林小满是被窗棂的响声弄醒的。风裹着雨砸在玻璃上,像有无数只手在拍,杂货店的旧窗扇被吹得咯吱响,木框缝里渗进的雨水顺着墙根流,在水泥地上积成小小的水洼。她摸黑爬起来,脚刚落地就踩湿了袜子——水已经漫到床脚了。
“爸?”她摸到床头的手电筒,按亮时晃到了蹲在窗边的林建军。他正用旧麻袋堵窗缝,后背的衬衫早就湿透,贴在背上能看见肩胛骨的形状。
“醒了?”林建军头也没抬,把麻袋往缝隙里塞得更紧些,“去看看柜台,别让雨水泡了货。”
手电筒的光扫过柜台,还好。最下层的洗衣粉袋边角有点潮,林小满赶紧搬上货架,指尖碰到冰凉的玻璃柜台时,听见对面传来“哐当”一声——是周明宇家的方向。

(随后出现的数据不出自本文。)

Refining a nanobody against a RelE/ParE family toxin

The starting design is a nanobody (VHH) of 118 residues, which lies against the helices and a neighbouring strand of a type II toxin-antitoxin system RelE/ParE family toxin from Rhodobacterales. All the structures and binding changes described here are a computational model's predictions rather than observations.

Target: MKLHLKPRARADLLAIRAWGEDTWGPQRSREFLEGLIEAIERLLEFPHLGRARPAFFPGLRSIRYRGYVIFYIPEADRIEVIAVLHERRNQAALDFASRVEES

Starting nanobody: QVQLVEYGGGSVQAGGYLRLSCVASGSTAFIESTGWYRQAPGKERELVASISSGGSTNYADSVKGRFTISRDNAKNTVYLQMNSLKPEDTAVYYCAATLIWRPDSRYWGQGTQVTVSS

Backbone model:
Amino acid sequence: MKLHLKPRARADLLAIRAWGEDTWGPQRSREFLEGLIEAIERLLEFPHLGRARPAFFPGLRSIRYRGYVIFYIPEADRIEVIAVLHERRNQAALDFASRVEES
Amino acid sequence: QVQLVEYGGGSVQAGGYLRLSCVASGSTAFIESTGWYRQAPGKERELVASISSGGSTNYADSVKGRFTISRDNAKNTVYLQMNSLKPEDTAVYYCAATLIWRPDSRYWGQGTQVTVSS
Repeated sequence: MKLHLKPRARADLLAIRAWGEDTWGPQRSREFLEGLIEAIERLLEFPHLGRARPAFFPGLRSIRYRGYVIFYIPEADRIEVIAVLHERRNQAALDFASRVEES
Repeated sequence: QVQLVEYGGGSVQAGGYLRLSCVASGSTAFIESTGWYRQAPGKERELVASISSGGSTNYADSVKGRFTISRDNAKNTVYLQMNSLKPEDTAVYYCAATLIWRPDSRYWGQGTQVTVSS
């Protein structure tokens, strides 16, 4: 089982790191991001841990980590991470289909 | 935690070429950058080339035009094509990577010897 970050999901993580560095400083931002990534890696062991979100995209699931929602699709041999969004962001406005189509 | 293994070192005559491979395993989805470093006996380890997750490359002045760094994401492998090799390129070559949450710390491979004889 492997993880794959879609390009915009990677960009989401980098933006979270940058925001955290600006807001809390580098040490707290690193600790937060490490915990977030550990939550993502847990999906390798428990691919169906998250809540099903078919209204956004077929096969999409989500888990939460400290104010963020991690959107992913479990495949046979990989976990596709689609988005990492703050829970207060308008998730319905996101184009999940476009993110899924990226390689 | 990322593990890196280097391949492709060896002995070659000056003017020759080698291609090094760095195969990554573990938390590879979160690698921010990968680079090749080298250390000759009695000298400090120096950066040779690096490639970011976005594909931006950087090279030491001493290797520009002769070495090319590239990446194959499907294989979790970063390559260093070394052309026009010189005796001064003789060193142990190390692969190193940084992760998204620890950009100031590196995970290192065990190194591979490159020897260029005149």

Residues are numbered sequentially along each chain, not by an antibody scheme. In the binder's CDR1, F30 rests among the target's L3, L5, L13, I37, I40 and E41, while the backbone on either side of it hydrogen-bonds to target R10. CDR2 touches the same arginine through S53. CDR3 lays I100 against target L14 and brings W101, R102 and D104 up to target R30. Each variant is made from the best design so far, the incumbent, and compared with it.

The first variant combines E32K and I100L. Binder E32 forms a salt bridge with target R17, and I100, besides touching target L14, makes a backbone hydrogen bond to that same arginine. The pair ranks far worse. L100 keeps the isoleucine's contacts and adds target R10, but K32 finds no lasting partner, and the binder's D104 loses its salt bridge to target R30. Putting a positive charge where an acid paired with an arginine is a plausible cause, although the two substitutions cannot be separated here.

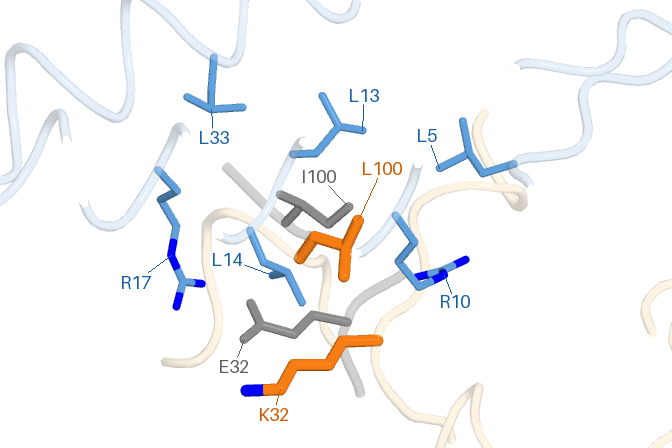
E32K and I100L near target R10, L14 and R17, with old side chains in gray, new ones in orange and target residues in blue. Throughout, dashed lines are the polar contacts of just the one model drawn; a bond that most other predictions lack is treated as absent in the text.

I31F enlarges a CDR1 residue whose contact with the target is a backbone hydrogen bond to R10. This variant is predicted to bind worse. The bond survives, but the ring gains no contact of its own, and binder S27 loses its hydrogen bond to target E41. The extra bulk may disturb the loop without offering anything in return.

“对面好像出事了。”她捏着手电筒往门口走,被林建军拉住胳膊。
“台风天别出去。”他的手掌粗糙,力气却稳,“老房子漏雨正常,他们自己能应付。”
话刚说完,对面又传来一阵响动,夹杂着老人的咳嗽声。林小满扒着门缝往外看,青石板路上的积水已经没过脚踝,周明宇家的窗户亮着灯,窗玻璃上有个黑影在晃动,像是在搬东西。
“他们家是老木头窗。”林小满想起陈阿婆说过,周明宇外婆住的那间老屋,还是三十年前的旧结构,“上次王婶家的木窗就被台风刮掉过。”
林建军沉默了两秒,从门后抄起雨衣:“你在家守着,我去看看。”
他刚拉开门,风就裹着雨灌进来,吹得墙上的挂历哗啦响。林小满抓起另一件雨衣跟上去:“我也去,能搭把手。”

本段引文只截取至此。